Javan hidden shrew
- Conservation status: Data Deficient (IUCN 3.1)

Scientific classification
- Kingdom: Animalia
- Phylum: Chordata
- Class: Mammalia
- Order: Eulipotyphla
- Family: Soricidae
- Genus: Crocidura
- Species: C. abscondita
- Binomial name: Crocidura abscondita Esselstyn, Achmadi, & Maharadatunkamsi, 2014
- Synonyms: Crocidura absconditus

= Javan hidden shrew =

- Authority: Esselstyn, Achmadi, & Maharadatunkamsi, 2014
- Conservation status: DD
- Synonyms: Crocidura absconditus

Species of mammal

The Javan hidden shrew or Javan long-tailed shrew (Crocidura abscondita, also erroneously referred to as Crocidura absconditus) is a species of mammal in the family Soricidae.
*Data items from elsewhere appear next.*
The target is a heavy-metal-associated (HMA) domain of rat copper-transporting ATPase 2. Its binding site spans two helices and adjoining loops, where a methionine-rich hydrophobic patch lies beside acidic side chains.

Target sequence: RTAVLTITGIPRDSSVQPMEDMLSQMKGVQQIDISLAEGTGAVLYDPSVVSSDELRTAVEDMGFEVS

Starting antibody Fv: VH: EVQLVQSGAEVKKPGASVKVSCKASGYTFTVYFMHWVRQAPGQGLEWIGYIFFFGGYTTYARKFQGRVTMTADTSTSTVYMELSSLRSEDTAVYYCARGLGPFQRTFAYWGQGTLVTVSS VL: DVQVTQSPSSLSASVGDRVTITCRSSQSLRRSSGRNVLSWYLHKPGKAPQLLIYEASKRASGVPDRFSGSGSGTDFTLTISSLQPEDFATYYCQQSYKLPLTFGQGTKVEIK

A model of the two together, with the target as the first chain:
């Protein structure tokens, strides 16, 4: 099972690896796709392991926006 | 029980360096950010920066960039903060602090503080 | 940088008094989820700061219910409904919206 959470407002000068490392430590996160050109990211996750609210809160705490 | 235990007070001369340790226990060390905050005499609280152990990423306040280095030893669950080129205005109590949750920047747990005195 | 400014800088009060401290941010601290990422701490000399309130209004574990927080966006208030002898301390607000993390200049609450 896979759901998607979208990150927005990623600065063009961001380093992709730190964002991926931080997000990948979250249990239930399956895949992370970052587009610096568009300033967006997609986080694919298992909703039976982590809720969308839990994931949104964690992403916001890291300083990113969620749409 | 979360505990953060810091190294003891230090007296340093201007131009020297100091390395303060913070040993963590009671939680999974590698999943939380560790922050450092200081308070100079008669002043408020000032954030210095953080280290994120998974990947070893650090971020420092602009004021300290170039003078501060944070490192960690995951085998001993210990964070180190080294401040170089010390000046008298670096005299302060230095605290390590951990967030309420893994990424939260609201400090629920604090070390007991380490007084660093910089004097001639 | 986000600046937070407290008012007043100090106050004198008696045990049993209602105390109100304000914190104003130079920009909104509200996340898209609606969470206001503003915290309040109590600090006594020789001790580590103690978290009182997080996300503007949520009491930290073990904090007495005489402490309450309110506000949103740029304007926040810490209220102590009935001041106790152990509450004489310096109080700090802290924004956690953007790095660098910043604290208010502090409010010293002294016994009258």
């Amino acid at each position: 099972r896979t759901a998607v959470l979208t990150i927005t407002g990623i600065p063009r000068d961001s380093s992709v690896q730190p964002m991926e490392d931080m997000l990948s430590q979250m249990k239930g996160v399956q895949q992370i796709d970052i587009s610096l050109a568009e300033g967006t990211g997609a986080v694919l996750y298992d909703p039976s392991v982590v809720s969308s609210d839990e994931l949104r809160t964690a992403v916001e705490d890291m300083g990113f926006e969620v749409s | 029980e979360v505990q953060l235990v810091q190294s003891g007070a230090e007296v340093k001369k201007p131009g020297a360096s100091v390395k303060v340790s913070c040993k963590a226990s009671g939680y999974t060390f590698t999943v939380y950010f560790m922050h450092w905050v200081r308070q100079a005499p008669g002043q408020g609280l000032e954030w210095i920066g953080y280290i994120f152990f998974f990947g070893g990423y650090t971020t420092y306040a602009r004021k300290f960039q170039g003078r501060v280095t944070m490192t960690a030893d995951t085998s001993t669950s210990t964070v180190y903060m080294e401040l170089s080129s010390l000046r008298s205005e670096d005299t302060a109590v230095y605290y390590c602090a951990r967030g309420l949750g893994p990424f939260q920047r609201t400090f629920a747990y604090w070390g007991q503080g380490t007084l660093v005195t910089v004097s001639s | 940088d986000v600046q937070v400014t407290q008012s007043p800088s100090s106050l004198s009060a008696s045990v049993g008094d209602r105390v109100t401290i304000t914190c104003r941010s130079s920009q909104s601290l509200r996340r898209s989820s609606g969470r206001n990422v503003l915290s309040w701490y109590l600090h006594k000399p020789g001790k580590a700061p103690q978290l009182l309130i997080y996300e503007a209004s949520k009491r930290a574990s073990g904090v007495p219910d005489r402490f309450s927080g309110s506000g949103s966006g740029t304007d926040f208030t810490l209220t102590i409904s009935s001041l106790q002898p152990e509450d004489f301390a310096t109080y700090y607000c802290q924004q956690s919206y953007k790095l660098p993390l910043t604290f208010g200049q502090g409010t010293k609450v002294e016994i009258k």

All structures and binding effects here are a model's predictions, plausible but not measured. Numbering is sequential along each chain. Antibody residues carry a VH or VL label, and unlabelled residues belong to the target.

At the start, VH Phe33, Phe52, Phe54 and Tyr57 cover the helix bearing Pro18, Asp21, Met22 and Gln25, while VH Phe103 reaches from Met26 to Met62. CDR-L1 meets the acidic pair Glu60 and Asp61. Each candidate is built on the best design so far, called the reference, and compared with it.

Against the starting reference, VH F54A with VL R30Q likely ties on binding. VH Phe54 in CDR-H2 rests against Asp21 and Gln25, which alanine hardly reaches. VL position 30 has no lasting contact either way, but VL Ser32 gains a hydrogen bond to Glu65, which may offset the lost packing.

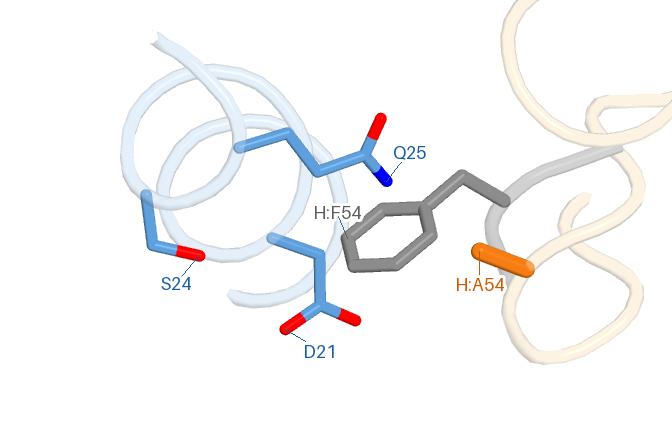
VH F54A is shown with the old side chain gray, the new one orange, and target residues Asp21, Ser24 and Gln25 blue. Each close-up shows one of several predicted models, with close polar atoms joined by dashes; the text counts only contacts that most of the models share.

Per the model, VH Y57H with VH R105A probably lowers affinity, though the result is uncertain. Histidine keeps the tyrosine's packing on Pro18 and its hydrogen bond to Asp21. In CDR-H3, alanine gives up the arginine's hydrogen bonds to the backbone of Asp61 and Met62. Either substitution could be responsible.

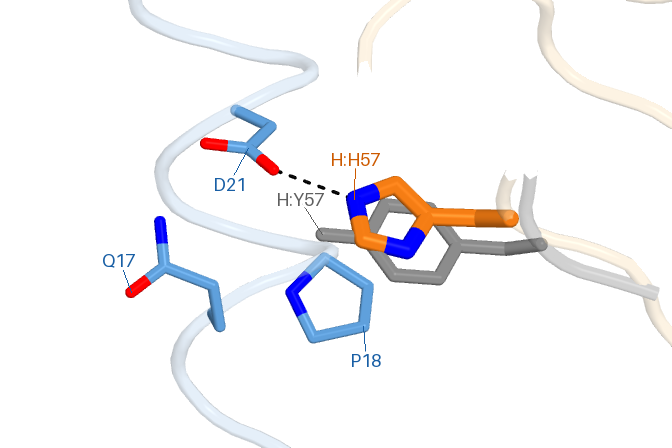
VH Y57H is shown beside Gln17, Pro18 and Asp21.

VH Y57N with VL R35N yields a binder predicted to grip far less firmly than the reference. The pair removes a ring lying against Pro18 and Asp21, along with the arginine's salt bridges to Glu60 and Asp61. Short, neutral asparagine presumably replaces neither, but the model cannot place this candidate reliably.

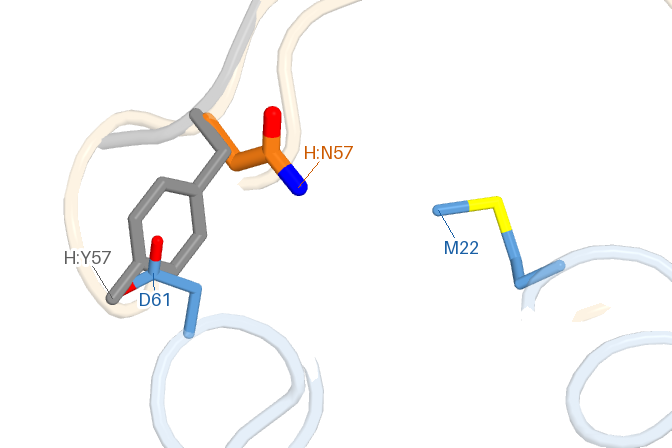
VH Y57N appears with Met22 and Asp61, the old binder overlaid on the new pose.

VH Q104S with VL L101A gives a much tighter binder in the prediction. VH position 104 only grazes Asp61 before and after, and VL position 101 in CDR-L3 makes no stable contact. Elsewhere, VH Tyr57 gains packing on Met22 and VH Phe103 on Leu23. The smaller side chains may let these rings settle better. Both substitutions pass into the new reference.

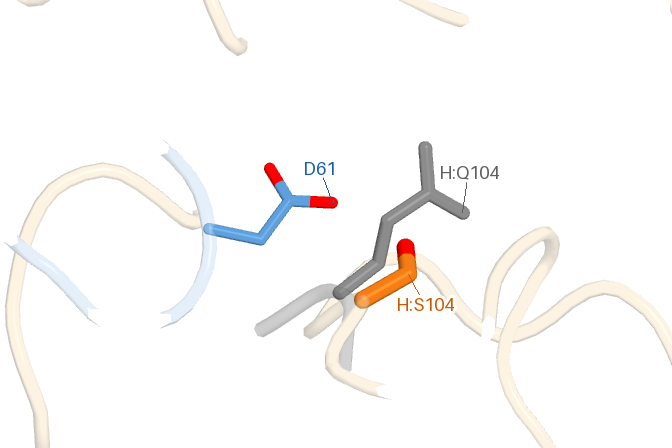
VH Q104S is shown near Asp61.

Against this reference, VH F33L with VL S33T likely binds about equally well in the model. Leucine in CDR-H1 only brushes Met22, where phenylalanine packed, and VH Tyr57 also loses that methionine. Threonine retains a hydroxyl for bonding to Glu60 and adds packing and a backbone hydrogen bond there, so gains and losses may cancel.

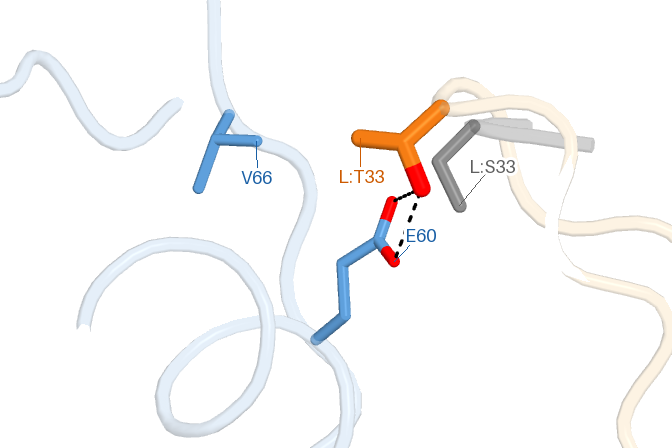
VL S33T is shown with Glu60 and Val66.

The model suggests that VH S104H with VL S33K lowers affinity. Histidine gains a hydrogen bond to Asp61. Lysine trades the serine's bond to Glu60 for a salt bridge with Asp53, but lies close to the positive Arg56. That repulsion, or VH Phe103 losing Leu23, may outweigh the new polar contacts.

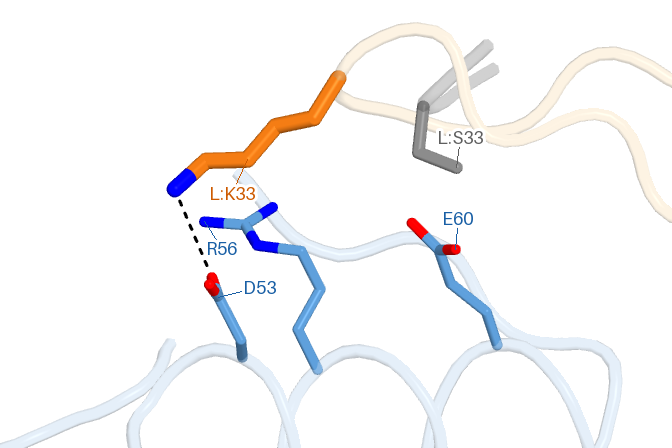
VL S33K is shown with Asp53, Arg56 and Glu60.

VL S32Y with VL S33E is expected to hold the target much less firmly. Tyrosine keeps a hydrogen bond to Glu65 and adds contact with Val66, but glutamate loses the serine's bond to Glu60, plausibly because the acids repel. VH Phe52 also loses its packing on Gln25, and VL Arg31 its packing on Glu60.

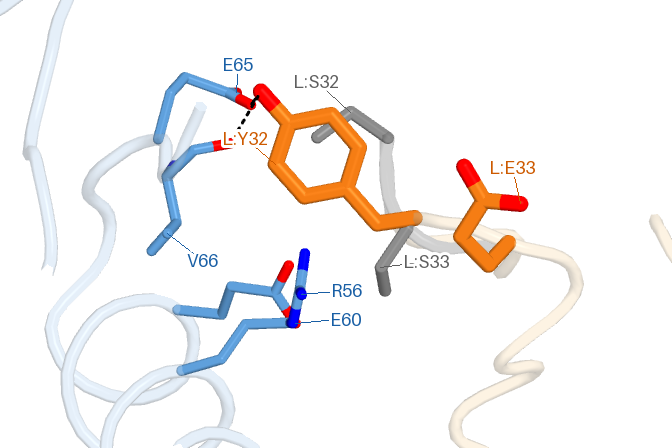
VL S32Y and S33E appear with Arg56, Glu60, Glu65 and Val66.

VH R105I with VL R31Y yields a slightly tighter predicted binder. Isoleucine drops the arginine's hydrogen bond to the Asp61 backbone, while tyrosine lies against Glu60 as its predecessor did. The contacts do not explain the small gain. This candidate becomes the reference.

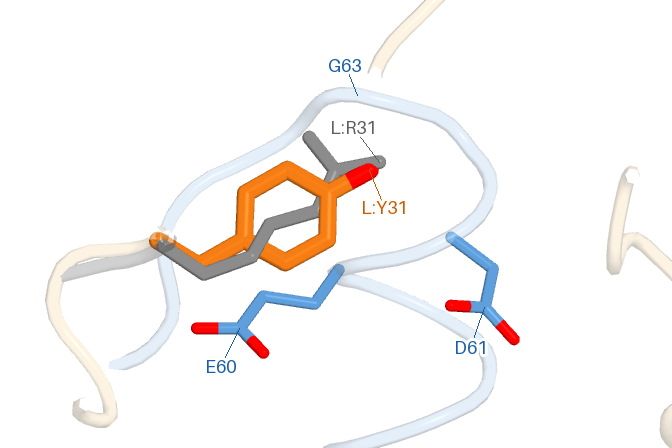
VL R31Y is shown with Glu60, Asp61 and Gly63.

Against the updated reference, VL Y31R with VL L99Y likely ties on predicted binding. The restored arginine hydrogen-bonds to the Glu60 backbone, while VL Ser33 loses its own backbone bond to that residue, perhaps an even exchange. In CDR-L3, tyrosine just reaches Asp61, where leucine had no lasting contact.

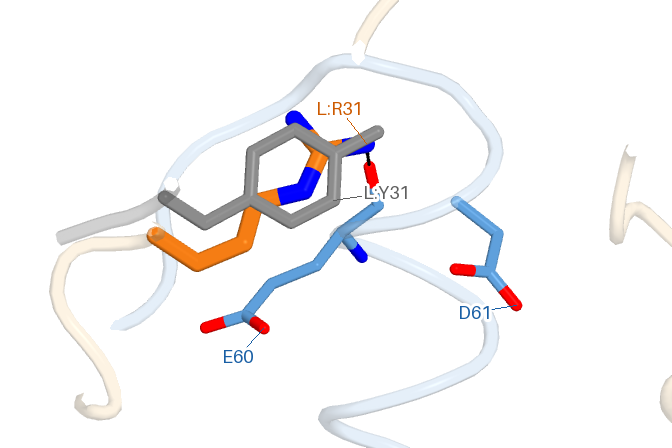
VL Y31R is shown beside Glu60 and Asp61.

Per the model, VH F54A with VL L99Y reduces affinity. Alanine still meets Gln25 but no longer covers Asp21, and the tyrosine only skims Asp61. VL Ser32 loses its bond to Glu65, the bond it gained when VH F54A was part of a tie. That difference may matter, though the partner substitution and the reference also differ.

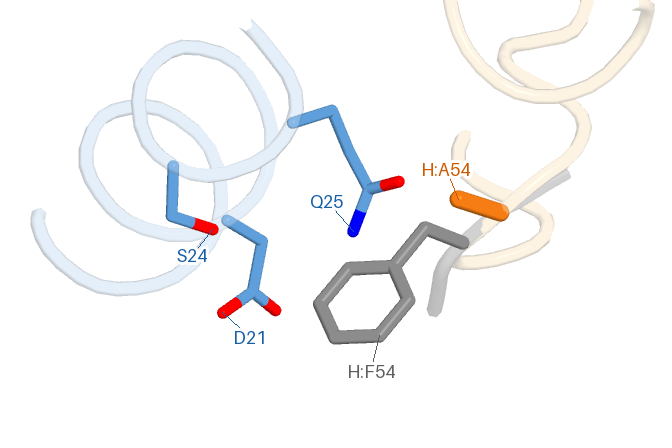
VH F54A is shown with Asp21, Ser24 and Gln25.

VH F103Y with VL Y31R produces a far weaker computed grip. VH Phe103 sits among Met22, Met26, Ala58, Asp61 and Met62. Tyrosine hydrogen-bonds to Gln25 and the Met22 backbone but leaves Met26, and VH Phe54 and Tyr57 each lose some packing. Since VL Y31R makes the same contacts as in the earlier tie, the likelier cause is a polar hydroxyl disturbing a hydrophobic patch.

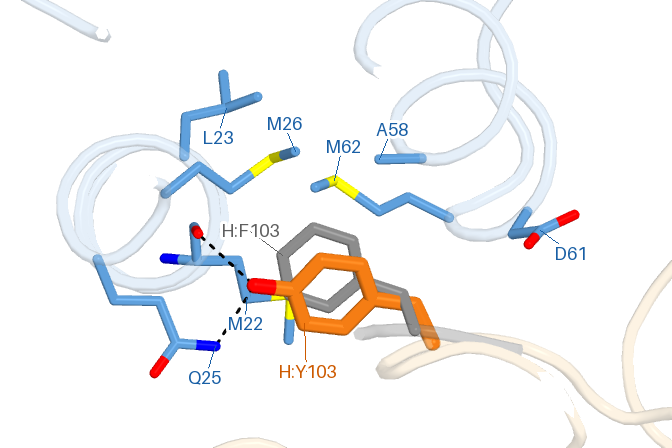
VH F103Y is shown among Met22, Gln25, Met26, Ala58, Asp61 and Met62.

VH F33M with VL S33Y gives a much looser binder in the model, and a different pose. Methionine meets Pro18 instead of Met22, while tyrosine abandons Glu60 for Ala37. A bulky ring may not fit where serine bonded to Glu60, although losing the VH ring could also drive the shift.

It is endemic to the island of Java in Indonesia.

== Taxonomy ==
It was described in 2014 based on its morphological distinctiveness, with phylogenetic analysis also supporting it as being a distinct species. Phylogenetic analysis indicates that it is a sister species to the Sumatran long-tailed shrew (C. paradoxura), from which it diverged during the Miocene, about 9.5 million years ago.

The specific name, abscondita, means 'hidden' in Latin and is a reference to the undescribed ("hidden") mammal species of Southeast Asia. The authors who described the species originally used the spelling "absconditus", but the ending of the specific name has been amended to agree with the grammatical gender of the genus name.

== Distribution and habitat ==
It is endemic to the Mount Gede-Pangrango area, a double-peak stratovolcano located in West Java, Indonesia. It is thought to inhabit montane and subalpine forests.

== Description ==
It is a species of Crocidura of medium size, with a total length of 161.8 ± 4.11 mm, a tail of 88.3 ± 3.5 mm and a weight of 7.5 ± 0.87 g. Its pelage is gray at the base of hairs, with brown tips on the back and gray tips on the belly.

== Status ==
It may be threatened by habitat loss, which has been extensive throughout Java, but little is known of this species' life history or habitat preference. It is thus classified as Data Deficient on the IUCN Red List.